**Exercise prompt**
In the data below, the answer is the run of lines from the line containing "L31->F and N32->V near" through the line containing "With R30->G in", both included; print it exactly and nothing else.

**Data provided**
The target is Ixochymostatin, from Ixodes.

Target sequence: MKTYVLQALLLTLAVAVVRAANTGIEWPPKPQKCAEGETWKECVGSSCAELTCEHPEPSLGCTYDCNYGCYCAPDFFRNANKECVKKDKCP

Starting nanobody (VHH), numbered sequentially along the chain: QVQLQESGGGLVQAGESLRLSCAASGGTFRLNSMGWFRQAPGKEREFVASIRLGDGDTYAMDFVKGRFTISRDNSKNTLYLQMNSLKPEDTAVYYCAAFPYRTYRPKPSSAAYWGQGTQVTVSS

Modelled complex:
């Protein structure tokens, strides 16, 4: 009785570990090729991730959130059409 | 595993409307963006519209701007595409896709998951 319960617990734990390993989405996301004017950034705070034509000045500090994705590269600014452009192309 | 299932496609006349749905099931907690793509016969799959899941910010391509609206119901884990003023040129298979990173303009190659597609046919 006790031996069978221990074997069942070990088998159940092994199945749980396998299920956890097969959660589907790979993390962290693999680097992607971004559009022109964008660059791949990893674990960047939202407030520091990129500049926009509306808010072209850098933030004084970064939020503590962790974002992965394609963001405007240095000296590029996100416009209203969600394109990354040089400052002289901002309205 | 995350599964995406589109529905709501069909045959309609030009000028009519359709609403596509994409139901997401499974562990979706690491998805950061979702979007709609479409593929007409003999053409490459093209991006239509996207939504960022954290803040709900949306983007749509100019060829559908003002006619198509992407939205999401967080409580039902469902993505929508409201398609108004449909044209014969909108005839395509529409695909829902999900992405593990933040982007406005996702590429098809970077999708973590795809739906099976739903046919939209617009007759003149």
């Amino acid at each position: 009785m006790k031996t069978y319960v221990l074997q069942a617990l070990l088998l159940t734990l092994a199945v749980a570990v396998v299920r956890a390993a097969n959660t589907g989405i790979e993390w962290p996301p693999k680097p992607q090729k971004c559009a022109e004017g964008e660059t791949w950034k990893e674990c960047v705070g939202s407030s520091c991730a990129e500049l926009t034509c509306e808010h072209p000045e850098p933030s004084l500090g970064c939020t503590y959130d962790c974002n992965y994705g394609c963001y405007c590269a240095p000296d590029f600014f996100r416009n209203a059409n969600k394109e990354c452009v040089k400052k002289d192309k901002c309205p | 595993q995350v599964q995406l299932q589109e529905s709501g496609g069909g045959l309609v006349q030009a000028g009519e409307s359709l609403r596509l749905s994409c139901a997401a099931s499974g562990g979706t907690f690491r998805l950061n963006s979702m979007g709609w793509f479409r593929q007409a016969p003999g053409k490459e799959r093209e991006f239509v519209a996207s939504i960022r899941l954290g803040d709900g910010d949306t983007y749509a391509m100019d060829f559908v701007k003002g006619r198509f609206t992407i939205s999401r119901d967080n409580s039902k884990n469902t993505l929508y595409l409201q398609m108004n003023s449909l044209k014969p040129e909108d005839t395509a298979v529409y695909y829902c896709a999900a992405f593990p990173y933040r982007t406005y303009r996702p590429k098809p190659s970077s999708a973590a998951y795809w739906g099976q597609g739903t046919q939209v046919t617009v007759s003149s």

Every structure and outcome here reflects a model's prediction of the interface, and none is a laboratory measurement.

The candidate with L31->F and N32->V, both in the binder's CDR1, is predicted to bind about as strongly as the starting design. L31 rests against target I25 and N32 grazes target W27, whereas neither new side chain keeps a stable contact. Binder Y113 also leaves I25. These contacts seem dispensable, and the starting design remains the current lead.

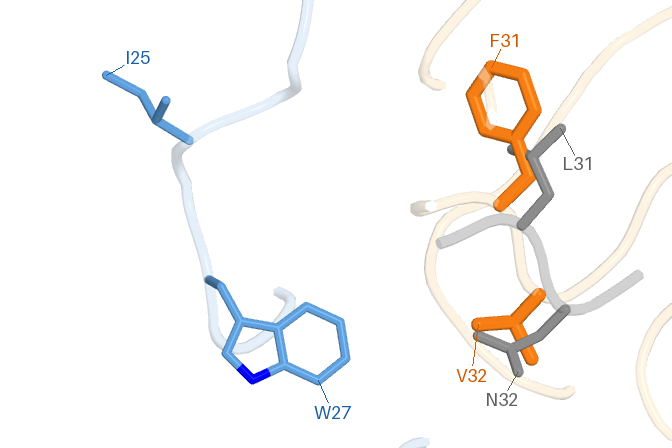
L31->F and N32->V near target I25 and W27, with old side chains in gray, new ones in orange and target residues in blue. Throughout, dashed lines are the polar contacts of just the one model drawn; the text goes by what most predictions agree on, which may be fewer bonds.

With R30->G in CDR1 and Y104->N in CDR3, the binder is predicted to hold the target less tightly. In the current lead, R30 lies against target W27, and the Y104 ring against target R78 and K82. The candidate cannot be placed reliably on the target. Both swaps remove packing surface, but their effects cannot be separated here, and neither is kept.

...

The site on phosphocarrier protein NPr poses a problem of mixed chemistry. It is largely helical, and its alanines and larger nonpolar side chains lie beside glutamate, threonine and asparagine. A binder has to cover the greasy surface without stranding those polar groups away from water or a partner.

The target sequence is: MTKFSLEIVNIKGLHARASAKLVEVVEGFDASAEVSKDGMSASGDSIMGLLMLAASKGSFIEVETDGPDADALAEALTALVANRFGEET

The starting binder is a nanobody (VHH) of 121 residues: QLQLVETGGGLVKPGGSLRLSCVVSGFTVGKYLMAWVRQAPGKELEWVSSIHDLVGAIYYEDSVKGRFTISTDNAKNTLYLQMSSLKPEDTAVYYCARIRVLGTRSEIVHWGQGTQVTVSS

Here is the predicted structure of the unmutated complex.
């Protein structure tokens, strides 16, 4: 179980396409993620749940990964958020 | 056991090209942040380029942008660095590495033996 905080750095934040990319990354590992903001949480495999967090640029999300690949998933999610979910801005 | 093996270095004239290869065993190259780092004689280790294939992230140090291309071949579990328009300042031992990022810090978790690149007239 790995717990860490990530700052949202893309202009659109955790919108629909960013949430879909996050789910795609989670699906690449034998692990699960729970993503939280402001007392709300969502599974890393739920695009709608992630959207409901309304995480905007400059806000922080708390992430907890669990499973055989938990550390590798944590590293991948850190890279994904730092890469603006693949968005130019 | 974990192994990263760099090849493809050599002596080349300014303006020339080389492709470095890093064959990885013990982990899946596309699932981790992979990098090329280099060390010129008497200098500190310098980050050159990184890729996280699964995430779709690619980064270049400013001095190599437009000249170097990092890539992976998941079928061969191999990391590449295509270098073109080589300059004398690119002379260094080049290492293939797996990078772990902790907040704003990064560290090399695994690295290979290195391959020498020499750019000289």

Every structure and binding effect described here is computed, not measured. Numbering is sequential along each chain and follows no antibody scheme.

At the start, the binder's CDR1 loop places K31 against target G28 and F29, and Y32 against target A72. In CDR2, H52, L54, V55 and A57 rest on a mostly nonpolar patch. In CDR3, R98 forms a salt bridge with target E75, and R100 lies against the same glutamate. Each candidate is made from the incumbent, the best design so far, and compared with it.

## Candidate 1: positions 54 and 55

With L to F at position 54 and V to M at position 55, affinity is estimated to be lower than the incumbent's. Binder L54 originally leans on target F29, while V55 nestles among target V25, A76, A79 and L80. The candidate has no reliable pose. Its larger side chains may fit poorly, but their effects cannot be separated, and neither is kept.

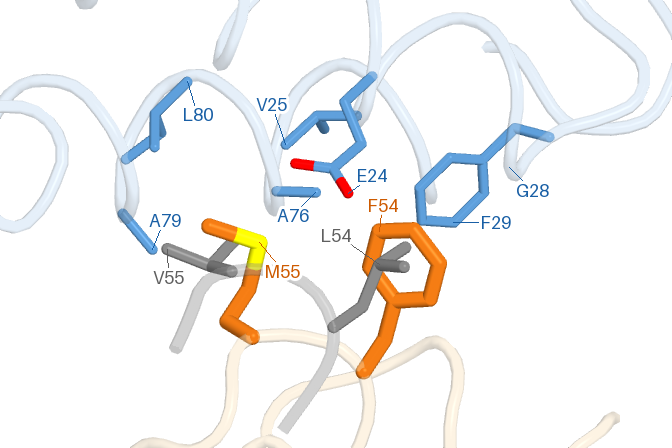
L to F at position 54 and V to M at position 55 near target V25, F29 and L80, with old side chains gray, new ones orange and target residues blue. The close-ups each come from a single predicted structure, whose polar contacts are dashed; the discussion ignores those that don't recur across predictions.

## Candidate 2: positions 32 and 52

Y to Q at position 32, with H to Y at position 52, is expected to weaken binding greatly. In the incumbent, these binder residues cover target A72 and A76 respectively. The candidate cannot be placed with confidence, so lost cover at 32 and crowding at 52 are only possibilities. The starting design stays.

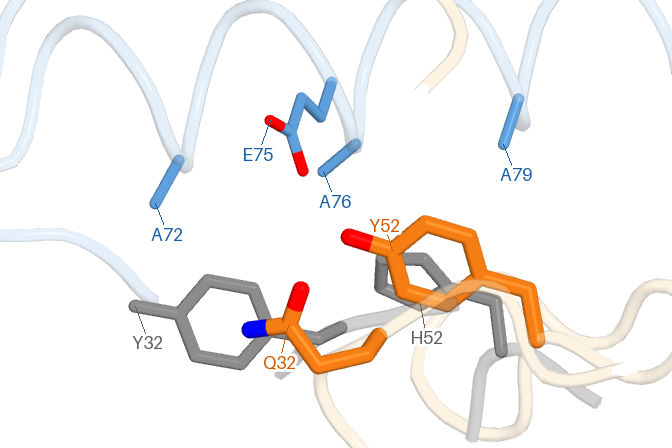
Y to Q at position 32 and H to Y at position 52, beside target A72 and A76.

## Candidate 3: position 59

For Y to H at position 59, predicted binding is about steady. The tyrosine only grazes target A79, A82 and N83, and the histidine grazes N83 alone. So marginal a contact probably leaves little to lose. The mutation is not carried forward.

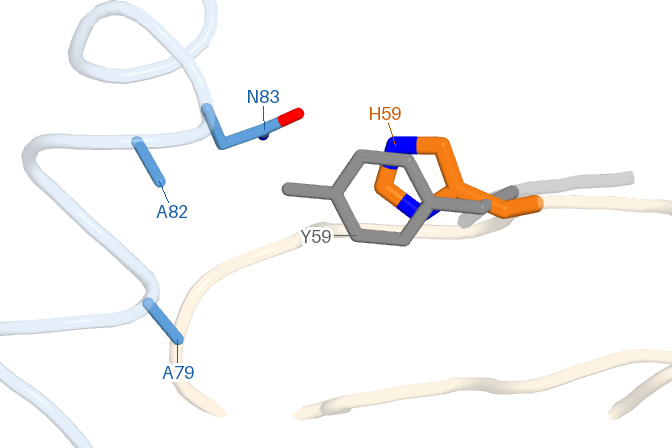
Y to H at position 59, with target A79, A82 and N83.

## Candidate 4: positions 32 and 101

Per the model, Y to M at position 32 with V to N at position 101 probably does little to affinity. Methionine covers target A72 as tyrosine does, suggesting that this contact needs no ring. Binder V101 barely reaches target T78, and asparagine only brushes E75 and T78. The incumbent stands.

**Solved problem**
L31->F and N32->V near target I25 and W27, with old side chains in gray, new ones in orange and target residues in blue. Throughout, dashed lines are the polar contacts of just the one model drawn; the text goes by what most predictions agree on, which may be fewer bonds.

With R30->G in CDR1 and Y104->N in CDR3, the binder is predicted to hold the target less tightly. In the current lead, R30 lies against target W27, and the Y104 ring against target R78 and K82. The candidate cannot be placed reliably on the target. Both swaps remove packing surface, but their effects cannot be separated here, and neither is kept.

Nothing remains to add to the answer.